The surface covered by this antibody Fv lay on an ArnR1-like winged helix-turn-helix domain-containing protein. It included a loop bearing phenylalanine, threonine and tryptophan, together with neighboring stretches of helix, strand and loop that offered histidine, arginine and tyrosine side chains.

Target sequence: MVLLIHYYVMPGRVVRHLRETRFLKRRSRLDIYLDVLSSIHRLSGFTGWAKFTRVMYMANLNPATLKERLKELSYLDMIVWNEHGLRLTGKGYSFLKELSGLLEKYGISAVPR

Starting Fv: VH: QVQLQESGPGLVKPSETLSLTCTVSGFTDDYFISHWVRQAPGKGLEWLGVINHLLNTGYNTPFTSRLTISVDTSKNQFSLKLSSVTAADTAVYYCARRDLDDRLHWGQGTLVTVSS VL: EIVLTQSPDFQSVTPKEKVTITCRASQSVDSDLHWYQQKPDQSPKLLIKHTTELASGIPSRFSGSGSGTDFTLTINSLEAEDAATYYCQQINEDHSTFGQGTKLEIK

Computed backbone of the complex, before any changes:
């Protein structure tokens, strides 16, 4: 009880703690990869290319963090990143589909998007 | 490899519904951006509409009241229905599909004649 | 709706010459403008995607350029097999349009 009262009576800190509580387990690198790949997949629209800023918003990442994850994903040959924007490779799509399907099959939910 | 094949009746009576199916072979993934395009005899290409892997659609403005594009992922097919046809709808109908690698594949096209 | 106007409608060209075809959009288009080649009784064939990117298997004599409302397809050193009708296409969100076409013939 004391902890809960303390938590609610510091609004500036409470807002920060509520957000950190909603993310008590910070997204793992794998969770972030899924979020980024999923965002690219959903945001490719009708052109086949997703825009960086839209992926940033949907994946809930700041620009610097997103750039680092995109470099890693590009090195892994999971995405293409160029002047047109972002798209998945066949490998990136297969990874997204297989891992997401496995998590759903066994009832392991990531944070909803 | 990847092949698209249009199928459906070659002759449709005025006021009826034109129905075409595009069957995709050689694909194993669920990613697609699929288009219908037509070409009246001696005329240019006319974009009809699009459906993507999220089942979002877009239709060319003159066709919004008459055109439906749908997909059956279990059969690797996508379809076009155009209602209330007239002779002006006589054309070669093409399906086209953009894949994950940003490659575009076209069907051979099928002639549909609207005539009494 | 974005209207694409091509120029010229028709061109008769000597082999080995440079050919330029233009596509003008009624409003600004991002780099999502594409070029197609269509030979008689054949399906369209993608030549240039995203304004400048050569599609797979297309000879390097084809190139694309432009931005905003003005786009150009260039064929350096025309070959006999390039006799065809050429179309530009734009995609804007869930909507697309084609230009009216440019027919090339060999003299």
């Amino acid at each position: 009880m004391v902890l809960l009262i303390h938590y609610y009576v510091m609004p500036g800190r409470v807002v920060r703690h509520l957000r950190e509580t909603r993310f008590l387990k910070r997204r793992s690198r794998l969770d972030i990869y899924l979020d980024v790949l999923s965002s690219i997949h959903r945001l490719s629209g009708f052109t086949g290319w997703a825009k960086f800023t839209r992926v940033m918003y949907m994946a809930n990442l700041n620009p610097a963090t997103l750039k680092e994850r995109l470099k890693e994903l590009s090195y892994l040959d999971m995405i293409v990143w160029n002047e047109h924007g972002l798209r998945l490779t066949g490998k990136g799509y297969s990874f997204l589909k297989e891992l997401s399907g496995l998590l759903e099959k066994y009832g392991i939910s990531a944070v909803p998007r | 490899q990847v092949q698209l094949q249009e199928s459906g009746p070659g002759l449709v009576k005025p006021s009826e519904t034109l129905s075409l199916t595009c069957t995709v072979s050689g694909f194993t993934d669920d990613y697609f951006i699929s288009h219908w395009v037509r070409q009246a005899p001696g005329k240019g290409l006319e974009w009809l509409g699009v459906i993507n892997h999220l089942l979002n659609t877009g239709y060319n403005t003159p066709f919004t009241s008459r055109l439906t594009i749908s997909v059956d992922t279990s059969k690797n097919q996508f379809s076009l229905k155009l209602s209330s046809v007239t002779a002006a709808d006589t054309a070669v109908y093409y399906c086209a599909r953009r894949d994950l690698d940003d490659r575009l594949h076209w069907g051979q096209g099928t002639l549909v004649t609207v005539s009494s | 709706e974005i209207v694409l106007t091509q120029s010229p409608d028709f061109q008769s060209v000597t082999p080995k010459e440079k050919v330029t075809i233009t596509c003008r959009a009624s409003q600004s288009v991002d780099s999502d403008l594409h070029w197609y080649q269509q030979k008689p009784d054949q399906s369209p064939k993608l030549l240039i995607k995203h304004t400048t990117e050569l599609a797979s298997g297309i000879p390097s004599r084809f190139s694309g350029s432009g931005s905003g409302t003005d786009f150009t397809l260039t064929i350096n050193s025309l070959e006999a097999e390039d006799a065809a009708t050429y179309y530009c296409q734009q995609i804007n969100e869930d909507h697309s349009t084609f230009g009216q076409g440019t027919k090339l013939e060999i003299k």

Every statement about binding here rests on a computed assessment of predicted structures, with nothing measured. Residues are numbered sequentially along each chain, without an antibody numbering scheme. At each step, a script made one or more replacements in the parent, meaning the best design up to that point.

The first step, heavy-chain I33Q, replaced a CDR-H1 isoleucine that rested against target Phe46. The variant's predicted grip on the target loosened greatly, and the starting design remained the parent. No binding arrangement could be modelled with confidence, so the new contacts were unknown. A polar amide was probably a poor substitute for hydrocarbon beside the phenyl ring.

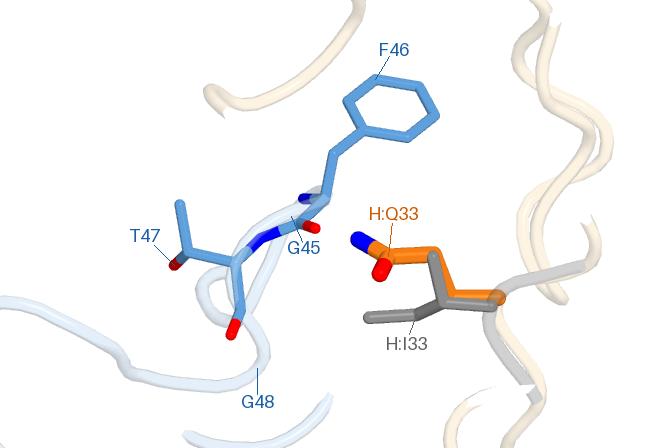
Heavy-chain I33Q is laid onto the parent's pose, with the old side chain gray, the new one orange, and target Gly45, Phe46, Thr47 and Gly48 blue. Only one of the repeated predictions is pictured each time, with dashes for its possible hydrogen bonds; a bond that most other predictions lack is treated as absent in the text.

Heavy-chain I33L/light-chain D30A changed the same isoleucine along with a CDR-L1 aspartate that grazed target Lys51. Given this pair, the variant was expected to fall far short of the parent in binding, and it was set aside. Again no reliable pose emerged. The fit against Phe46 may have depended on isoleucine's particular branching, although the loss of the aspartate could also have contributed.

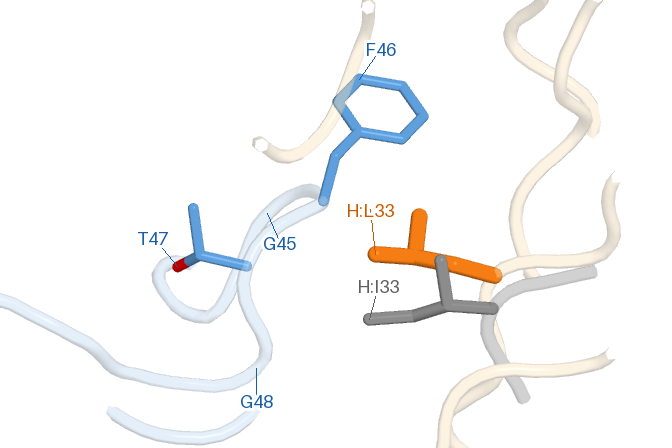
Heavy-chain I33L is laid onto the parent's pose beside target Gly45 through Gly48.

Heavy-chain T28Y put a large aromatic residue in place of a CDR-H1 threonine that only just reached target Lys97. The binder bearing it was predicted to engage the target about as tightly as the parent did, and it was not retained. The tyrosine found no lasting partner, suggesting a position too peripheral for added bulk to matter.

**What you have to do**
Pictures aside, retype all of the entries word for word.

**Result for this task**
The surface covered by this antibody Fv lay on an ArnR1-like winged helix-turn-helix domain-containing protein. It included a loop bearing phenylalanine, threonine and tryptophan, together with neighboring stretches of helix, strand and loop that offered histidine, arginine and tyrosine side chains.

Target sequence: MVLLIHYYVMPGRVVRHLRETRFLKRRSRLDIYLDVLSSIHRLSGFTGWAKFTRVMYMANLNPATLKERLKELSYLDMIVWNEHGLRLTGKGYSFLKELSGLLEKYGISAVPR

Starting Fv: VH: QVQLQESGPGLVKPSETLSLTCTVSGFTDDYFISHWVRQAPGKGLEWLGVINHLLNTGYNTPFTSRLTISVDTSKNQFSLKLSSVTAADTAVYYCARRDLDDRLHWGQGTLVTVSS VL: EIVLTQSPDFQSVTPKEKVTITCRASQSVDSDLHWYQQKPDQSPKLLIKHTTELASGIPSRFSGSGSGTDFTLTINSLEAEDAATYYCQQINEDHSTFGQGTKLEIK

Computed backbone of the complex, before any changes:
């Protein structure tokens, strides 16, 4: 009880703690990869290319963090990143589909998007 | 490899519904951006509409009241229905599909004649 | 709706010459403008995607350029097999349009 009262009576800190509580387990690198790949997949629209800023918003990442994850994903040959924007490779799509399907099959939910 | 094949009746009576199916072979993934395009005899290409892997659609403005594009992922097919046809709808109908690698594949096209 | 106007409608060209075809959009288009080649009784064939990117298997004599409302397809050193009708296409969100076409013939 004391902890809960303390938590609610510091609004500036409470807002920060509520957000950190909603993310008590910070997204793992794998969770972030899924979020980024999923965002690219959903945001490719009708052109086949997703825009960086839209992926940033949907994946809930700041620009610097997103750039680092995109470099890693590009090195892994999971995405293409160029002047047109972002798209998945066949490998990136297969990874997204297989891992997401496995998590759903066994009832392991990531944070909803 | 990847092949698209249009199928459906070659002759449709005025006021009826034109129905075409595009069957995709050689694909194993669920990613697609699929288009219908037509070409009246001696005329240019006319974009009809699009459906993507999220089942979002877009239709060319003159066709919004008459055109439906749908997909059956279990059969690797996508379809076009155009209602209330007239002779002006006589054309070669093409399906086209953009894949994950940003490659575009076209069907051979099928002639549909609207005539009494 | 974005209207694409091509120029010229028709061109008769000597082999080995440079050919330029233009596509003008009624409003600004991002780099999502594409070029197609269509030979008689054949399906369209993608030549240039995203304004400048050569599609797979297309000879390097084809190139694309432009931005905003003005786009150009260039064929350096025309070959006999390039006799065809050429179309530009734009995609804007869930909507697309084609230009009216440019027919090339060999003299």
């Amino acid at each position: 009880m004391v902890l809960l009262i303390h938590y609610y009576v510091m609004p500036g800190r409470v807002v920060r703690h509520l957000r950190e509580t909603r993310f008590l387990k910070r997204r793992s690198r794998l969770d972030i990869y899924l979020d980024v790949l999923s965002s690219i997949h959903r945001l490719s629209g009708f052109t086949g290319w997703a825009k960086f800023t839209r992926v940033m918003y949907m994946a809930n990442l700041n620009p610097a963090t997103l750039k680092e994850r995109l470099k890693e994903l590009s090195y892994l040959d999971m995405i293409v990143w160029n002047e047109h924007g972002l798209r998945l490779t066949g490998k990136g799509y297969s990874f997204l589909k297989e891992l997401s399907g496995l998590l759903e099959k066994y009832g392991i939910s990531a944070v909803p998007r | 490899q990847v092949q698209l094949q249009e199928s459906g009746p070659g002759l449709v009576k005025p006021s009826e519904t034109l129905s075409l199916t595009c069957t995709v072979s050689g694909f194993t993934d669920d990613y697609f951006i699929s288009h219908w395009v037509r070409q009246a005899p001696g005329k240019g290409l006319e974009w009809l509409g699009v459906i993507n892997h999220l089942l979002n659609t877009g239709y060319n403005t003159p066709f919004t009241s008459r055109l439906t594009i749908s997909v059956d992922t279990s059969k690797n097919q996508f379809s076009l229905k155009l209602s209330s046809v007239t002779a002006a709808d006589t054309a070669v109908y093409y399906c086209a599909r953009r894949d994950l690698d940003d490659r575009l594949h076209w069907g051979q096209g099928t002639l549909v004649t609207v005539s009494s | 709706e974005i209207v694409l106007t091509q120029s010229p409608d028709f061109q008769s060209v000597t082999p080995k010459e440079k050919v330029t075809i233009t596509c003008r959009a009624s409003q600004s288009v991002d780099s999502d403008l594409h070029w197609y080649q269509q030979k008689p009784d054949q399906s369209p064939k993608l030549l240039i995607k995203h304004t400048t990117e050569l599609a797979s298997g297309i000879p390097s004599r084809f190139s694309g350029s432009g931005s905003g409302t003005d786009f150009t397809l260039t064929i350096n050193s025309l070959e006999a097999e390039d006799a065809a009708t050429y179309y530009c296409q734009q995609i804007n969100e869930d909507h697309s349009t084609f230009g009216q076409g440019t027919k090339l013939e060999i003299k």

Every statement about binding here rests on a computed assessment of predicted structures, with nothing measured. Residues are numbered sequentially along each chain, without an antibody numbering scheme. At each step, a script made one or more replacements in the parent, meaning the best design up to that point.

The first step, heavy-chain I33Q, replaced a CDR-H1 isoleucine that rested against target Phe46. The variant's predicted grip on the target loosened greatly, and the starting design remained the parent. No binding arrangement could be modelled with confidence, so the new contacts were unknown. A polar amide was probably a poor substitute for hydrocarbon beside the phenyl ring.

Heavy-chain I33Q is laid onto the parent's pose, with the old side chain gray, the new one orange, and target Gly45, Phe46, Thr47 and Gly48 blue. Only one of the repeated predictions is pictured each time, with dashes for its possible hydrogen bonds; a bond that most other predictions lack is treated as absent in the text.

Heavy-chain I33L/light-chain D30A changed the same isoleucine along with a CDR-L1 aspartate that grazed target Lys51. Given this pair, the variant was expected to fall far short of the parent in binding, and it was set aside. Again no reliable pose emerged. The fit against Phe46 may have depended on isoleucine's particular branching, although the loss of the aspartate could also have contributed.

Heavy-chain I33L is laid onto the parent's pose beside target Gly45 through Gly48.

Heavy-chain T28Y put a large aromatic residue in place of a CDR-H1 threonine that only just reached target Lys97. The binder bearing it was predicted to engage the target about as tightly as the parent did, and it was not retained. The tyrosine found no lasting partner, suggesting a position too peripheral for added bulk to matter.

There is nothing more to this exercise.